Exercise details:
Among the entries that follow, how many lines contain the string "near"? Answer with that number only.

Extracted material:
━━━━━━━━

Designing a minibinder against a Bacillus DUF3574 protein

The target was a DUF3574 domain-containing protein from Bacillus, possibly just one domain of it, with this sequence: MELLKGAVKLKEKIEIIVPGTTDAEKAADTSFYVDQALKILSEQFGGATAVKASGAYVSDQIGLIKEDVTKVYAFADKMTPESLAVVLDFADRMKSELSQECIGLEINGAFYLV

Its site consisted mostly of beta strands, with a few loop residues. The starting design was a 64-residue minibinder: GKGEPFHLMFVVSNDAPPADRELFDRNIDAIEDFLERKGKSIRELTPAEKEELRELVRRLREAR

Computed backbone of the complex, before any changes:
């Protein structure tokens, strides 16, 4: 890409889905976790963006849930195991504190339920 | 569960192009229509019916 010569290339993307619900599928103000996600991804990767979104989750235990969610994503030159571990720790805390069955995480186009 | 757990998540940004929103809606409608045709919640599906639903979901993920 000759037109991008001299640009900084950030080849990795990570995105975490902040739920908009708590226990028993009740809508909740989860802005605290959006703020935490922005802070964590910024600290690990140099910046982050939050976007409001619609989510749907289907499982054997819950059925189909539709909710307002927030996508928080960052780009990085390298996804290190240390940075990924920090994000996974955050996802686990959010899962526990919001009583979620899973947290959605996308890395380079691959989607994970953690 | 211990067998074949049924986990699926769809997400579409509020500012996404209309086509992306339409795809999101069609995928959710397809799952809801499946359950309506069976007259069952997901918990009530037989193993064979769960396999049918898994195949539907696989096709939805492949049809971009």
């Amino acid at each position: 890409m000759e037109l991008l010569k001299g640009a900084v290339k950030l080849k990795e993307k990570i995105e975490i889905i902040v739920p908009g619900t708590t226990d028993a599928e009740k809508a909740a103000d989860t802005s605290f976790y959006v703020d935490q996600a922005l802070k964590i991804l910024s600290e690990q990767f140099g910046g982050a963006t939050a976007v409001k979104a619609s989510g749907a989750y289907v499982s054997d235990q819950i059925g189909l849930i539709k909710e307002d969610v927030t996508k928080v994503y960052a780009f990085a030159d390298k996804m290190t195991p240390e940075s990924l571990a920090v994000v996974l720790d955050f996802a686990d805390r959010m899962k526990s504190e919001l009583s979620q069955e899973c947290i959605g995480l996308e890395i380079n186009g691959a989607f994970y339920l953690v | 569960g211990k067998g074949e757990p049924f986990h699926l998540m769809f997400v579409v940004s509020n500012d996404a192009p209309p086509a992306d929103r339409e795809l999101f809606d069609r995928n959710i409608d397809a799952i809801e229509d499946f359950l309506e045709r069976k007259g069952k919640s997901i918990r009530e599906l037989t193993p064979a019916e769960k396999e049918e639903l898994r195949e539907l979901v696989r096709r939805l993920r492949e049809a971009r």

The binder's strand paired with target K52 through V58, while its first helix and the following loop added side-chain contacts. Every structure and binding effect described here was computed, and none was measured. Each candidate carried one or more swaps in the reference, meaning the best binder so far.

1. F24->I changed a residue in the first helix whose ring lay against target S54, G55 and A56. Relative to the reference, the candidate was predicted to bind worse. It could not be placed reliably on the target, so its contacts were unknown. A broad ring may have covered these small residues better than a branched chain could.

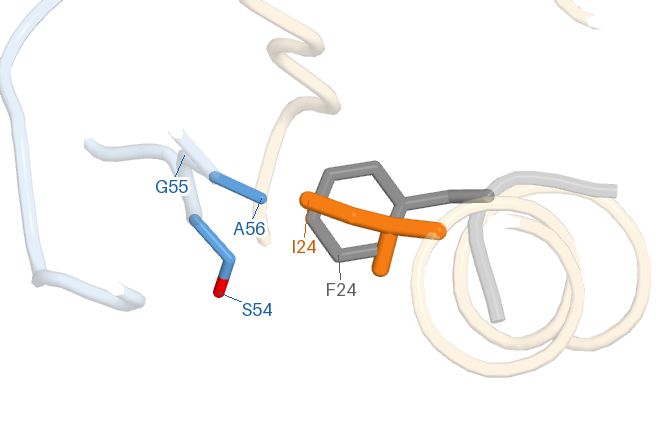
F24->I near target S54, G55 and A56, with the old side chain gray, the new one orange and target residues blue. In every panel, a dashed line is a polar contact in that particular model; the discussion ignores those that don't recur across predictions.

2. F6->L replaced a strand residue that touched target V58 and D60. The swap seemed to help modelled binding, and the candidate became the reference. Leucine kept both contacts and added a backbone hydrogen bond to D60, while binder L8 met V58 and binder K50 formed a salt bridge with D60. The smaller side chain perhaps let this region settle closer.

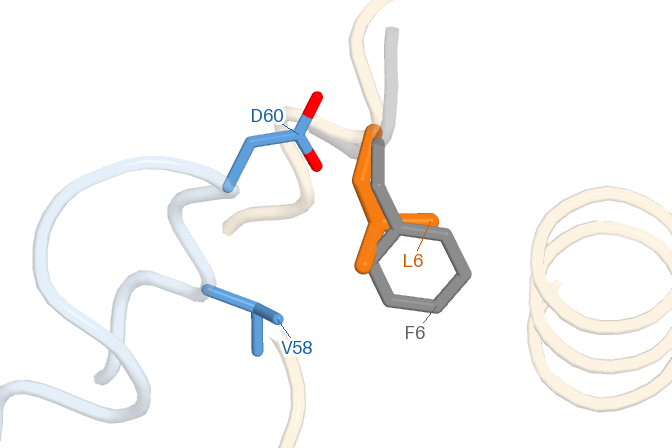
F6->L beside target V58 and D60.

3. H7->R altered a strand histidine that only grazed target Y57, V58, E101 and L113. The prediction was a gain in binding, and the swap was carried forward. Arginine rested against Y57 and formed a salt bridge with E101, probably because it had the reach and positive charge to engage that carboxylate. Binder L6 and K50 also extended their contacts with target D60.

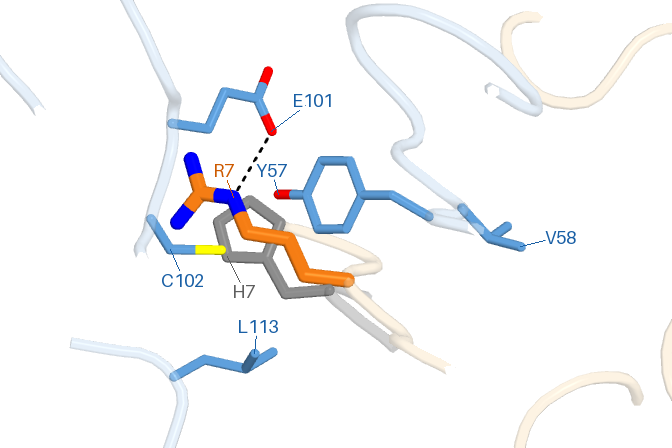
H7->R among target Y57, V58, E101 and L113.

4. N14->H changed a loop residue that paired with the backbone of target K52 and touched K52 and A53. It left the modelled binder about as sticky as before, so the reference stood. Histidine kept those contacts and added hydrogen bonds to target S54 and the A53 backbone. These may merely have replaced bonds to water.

━━━━━━━━

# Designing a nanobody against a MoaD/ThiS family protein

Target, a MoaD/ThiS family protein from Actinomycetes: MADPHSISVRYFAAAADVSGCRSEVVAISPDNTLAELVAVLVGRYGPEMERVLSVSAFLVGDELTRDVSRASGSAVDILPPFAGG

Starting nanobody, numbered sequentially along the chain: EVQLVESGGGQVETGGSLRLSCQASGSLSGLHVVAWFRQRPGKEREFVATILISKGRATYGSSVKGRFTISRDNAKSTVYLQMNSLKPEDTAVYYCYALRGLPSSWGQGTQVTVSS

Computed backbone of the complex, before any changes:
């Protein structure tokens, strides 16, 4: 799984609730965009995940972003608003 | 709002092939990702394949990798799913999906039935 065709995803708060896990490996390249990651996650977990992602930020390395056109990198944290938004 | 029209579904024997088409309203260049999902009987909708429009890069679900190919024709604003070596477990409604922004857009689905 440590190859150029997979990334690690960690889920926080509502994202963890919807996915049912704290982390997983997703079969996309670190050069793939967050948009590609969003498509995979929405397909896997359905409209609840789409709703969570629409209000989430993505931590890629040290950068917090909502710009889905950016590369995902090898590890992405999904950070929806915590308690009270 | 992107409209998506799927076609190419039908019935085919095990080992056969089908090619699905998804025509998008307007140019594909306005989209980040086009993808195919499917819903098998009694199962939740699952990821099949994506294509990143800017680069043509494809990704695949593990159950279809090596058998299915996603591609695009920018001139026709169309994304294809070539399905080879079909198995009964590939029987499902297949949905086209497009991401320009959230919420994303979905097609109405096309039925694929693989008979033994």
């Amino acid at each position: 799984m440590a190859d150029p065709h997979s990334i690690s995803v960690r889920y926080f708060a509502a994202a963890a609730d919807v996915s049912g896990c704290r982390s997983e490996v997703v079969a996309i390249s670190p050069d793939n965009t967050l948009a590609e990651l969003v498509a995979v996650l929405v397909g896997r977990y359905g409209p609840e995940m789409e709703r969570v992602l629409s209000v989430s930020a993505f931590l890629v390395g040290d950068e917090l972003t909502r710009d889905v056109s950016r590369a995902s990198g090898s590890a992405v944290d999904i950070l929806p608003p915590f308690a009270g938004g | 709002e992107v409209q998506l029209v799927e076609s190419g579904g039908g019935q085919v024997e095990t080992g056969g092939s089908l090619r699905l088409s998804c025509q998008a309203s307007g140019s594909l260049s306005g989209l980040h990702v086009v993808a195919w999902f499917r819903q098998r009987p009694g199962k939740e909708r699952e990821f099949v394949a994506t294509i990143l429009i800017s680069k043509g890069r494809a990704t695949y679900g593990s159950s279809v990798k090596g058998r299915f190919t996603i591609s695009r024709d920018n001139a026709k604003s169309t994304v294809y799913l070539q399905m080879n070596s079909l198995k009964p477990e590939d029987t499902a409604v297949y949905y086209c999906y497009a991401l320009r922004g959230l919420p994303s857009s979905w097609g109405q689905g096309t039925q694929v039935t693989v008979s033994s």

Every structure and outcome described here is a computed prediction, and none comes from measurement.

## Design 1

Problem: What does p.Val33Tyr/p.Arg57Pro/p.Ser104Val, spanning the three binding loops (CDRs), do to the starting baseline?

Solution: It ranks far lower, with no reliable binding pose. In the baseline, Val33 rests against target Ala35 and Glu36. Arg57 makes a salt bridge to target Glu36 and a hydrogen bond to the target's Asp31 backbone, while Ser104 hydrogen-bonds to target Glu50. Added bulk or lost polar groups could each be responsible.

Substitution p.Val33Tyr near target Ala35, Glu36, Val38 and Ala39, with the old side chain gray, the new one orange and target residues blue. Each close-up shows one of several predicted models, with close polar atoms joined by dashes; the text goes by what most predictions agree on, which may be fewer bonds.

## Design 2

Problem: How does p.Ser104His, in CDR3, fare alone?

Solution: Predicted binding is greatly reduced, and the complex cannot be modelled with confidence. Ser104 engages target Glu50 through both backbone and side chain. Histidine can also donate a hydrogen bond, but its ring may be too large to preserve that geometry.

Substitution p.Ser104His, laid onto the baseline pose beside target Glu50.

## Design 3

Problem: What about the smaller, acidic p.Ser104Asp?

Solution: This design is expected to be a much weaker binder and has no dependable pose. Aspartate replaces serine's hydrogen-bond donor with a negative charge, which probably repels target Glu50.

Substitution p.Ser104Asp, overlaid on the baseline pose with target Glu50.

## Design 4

━━━━━━━━

Problem solution:
2